1. Avoid the problem: Improper mixing can result in poor blending or mixing of the product, resulting in a buildup of hard-to-clean sludge. Follow label directions, mix products in the right order and work slow to avoid improper mixing.
Wolf suggests paying extra attention when you use a new tank mix. “The mixability of those products may not be what you expect it to be,” he says. Start with a jar test, simulating the mixing concentration in a mason jar to ensure it’s a good mixture with minimal sediment and no filmy top layer that could make it harder to clean out the tank.

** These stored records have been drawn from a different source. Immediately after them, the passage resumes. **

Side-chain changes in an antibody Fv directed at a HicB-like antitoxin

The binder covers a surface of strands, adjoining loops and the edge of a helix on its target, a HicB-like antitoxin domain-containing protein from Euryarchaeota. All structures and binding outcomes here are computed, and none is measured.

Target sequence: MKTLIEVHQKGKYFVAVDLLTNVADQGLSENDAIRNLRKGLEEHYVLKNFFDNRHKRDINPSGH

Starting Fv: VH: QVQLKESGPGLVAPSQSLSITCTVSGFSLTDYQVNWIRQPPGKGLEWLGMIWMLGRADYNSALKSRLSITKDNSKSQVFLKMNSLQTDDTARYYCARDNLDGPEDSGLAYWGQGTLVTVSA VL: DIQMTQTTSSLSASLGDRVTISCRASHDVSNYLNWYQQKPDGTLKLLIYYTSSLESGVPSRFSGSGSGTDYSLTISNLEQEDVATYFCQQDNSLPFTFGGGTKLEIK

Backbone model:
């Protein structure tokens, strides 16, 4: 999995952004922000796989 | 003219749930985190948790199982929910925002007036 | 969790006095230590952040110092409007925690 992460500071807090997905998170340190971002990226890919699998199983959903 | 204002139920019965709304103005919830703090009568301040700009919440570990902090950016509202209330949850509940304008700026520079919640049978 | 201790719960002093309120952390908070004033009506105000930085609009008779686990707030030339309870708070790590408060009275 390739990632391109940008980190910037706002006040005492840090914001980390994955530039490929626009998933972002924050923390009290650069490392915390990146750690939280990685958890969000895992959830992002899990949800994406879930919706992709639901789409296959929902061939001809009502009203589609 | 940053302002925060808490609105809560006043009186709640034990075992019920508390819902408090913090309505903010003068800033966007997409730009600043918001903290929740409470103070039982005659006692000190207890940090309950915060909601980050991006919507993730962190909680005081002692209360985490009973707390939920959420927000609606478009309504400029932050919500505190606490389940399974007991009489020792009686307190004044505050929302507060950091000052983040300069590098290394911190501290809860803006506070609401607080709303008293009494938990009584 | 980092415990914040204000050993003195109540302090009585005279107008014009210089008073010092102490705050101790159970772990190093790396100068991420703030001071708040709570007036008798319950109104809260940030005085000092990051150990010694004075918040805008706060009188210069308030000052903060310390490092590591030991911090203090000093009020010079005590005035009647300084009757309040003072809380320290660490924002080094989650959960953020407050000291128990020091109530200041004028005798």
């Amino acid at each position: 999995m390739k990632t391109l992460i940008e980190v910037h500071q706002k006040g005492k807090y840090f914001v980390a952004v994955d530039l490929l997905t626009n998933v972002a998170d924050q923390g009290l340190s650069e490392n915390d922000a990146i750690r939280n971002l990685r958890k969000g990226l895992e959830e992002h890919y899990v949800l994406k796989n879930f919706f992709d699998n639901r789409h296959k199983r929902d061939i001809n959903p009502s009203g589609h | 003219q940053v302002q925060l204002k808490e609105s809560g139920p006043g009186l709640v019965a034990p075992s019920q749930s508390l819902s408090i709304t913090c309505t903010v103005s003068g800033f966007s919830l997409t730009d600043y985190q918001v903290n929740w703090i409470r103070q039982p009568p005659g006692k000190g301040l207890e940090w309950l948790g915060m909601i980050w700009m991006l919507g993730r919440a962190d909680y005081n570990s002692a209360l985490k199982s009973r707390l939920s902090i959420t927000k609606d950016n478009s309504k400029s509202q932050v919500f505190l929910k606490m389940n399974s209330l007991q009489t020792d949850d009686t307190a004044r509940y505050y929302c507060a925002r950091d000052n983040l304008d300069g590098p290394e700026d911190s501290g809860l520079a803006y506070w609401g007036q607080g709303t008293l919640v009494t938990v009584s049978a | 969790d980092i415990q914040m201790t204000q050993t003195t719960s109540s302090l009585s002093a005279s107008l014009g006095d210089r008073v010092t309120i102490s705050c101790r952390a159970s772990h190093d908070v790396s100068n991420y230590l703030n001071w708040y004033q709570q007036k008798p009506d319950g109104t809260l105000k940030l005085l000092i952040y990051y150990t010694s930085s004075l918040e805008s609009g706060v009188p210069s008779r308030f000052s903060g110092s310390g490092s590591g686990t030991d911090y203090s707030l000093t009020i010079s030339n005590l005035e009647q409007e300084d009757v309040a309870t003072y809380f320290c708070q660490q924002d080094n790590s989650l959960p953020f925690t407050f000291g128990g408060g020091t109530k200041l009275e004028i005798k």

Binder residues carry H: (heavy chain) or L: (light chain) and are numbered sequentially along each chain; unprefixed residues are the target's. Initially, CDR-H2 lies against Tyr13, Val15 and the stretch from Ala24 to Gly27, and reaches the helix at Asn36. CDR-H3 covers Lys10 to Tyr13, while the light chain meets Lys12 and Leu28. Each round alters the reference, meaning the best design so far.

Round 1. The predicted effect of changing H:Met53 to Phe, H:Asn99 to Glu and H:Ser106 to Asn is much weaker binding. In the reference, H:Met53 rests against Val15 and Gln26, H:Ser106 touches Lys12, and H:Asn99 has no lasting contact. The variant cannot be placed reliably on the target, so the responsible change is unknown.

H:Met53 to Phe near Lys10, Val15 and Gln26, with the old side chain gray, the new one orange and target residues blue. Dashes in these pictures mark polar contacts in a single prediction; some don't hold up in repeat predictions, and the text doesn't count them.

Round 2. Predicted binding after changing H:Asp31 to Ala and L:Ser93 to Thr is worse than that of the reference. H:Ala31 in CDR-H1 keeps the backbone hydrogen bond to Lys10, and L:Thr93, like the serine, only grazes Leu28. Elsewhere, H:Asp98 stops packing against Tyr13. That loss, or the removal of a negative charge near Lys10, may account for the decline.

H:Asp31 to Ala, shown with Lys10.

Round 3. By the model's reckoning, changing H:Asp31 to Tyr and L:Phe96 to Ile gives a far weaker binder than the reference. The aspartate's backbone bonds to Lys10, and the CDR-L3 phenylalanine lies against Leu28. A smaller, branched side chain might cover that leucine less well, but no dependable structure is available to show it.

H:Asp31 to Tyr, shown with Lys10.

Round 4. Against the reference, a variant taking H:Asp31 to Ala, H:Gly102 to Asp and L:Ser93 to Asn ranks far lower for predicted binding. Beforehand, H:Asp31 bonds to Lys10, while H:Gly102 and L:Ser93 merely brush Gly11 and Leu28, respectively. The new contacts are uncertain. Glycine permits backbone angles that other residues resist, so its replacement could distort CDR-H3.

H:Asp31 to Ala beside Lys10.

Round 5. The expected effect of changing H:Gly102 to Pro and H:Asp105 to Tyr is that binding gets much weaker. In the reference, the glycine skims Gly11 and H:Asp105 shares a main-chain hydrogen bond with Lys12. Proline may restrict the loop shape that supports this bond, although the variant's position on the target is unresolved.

2. Dilute leftover spray: It’s common to have small amounts of leftover spray in the tank and the boom lines, Wolf explains. It needs to be diluted with a detergent cleaner to remove pesticide products from all parts of the tank. Ammonia raises the pH and removes excess products, and a detergent like All Clear, which is mixed at a label rate of 0.25 litres to 100 litres of water, can neutralize herbicides like MCPA and 2,4-D while removing excess oils. Wolf advises spraying out over and over until all of the leftover material has been diluted.
3. Clean the contact points: With water in the tank and booms, turn to the filters, boom lines, boom ends, screens, valves and other plumbing components that might contain residues. Scrubbing these areas to remove all residues is an unpleasant but essential part of the cleanout process. Residue buildup can clog the lines and nozzles, interfering with future applications.
When you’re in the market for a tank upgrade, consider stainless steel components, which are easier to clean than plastic.